Whilst Hashimoto cites the need for change as a result of the impact on the hospitality industry due to the COVID-19 pandemic, it means that Nintendo fans can one day sit in the same seats as some of the greatest Japanese game developers of all time, an opportunity many will jump at the chance to have.

So then, let’s ask the question you’re all here for: what does this mean for Nintendo’s content going forwards?

Brace Yourself Games got thrown the keys to the Zelda universe with crossover title Cadence of Hyrule: Incredibly Long Title
Brace Yourself Games got thrown the keys to the Zelda universe with crossover title Cadence of Hyrule: Incredibly Long Title (Image: Nintendo Life)

To start with, the company will increase investment in their partners, not just with games developers but across other media formats such as movies and TV. We've already begun to see the fruits of its more aggressive approach to licensing with a steady increase in merchandising, its Super Nintendo World theme park, and the in-production Mario movie, but this means that we might one day get to see that rumoured Legend of Zelda Netflix show, or something in that vein. It’s likely that we’ll see more Nintendo franchises receive the same treatment in the future, with Mario movies sitting alongside Zelda or Metroid content (Smash Bros. style MCU, anyone???).
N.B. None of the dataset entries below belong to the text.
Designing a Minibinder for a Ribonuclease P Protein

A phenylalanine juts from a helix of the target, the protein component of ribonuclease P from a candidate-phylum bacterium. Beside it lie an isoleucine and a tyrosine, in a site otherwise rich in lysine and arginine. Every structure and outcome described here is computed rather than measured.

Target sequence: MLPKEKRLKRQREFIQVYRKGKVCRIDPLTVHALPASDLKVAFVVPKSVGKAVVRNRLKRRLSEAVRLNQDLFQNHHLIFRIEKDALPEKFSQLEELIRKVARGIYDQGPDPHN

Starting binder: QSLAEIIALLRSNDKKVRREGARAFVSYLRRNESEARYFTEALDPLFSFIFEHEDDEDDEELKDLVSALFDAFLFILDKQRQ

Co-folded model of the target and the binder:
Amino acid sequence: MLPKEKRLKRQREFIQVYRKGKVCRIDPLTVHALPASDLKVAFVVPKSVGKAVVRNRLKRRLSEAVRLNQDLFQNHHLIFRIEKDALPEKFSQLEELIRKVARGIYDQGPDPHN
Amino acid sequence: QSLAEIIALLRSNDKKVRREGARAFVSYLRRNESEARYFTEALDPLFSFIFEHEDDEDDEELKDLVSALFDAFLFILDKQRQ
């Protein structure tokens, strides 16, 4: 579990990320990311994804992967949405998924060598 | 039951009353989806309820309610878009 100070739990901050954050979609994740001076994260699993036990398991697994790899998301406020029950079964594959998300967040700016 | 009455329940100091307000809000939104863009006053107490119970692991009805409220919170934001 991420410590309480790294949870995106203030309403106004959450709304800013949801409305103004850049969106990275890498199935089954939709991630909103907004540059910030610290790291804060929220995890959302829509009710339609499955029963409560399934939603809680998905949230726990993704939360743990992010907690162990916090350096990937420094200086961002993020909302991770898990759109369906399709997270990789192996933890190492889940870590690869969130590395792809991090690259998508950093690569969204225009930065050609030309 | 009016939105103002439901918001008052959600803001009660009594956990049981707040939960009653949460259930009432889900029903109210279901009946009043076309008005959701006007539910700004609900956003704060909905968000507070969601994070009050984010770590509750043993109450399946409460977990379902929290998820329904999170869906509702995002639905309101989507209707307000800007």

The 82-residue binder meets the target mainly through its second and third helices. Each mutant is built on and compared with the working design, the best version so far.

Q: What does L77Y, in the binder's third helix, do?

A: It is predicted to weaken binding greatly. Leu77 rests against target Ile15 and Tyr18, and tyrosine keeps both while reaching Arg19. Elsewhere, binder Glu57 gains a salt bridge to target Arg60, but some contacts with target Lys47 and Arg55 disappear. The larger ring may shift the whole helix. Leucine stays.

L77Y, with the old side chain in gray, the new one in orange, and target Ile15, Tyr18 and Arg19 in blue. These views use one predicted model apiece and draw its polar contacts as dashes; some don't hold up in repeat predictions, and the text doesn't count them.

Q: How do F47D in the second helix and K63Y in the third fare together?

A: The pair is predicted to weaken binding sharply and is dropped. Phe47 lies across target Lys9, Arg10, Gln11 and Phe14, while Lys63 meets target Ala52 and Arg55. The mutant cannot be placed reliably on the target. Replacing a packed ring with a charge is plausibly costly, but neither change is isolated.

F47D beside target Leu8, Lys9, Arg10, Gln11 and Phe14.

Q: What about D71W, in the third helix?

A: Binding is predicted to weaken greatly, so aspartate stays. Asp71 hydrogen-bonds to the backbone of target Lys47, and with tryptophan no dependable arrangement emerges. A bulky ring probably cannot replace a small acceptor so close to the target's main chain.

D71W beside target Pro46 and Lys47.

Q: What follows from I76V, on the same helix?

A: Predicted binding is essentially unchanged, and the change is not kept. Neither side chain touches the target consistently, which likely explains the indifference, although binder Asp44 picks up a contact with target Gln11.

Nintendo feeling more comfortable handing out their licenses to other companies, we could also see a wider variety of games developed outside of Nintendo’s hands

But with Nintendo feeling more comfortable handing out their licenses to other companies, we could also see a wider variety of games developed outside of Nintendo’s hands. It’s something the company has tested the waters with in the past, giving independent developers the chance to license out their gaming IP, such as utilising the Zelda franchise in Cadence of Hyrule. Handing over full control of main franchise entries hasn’t always worked well in the past (looking at you, Metroid: Other M!) but things are looking promising for their partnership with MercurySteam for the long-awaited Metroid Dread.

At times, it has felt like Nintendo has had too many plates spinning as it handled development on multiple systems, resulting in a noticeably lower output during the Wii U/3DS era. Focusing primarily on Switch has helped smooth development pipelines to an extent, but there are still regular gaps in the Switch release calendar, especially when it comes to the larger releases. This is why Nintendo partners with companies like Bandai Namco on various projects, but if more of the regular 'big' Nintendo games were developed either externally or in collaboration with other developers, we could see a more consistent release schedule of Nintendo games from their third-party partners, resulting in increased opportunity for Nintendo’s internal teams to develop their own new franchises.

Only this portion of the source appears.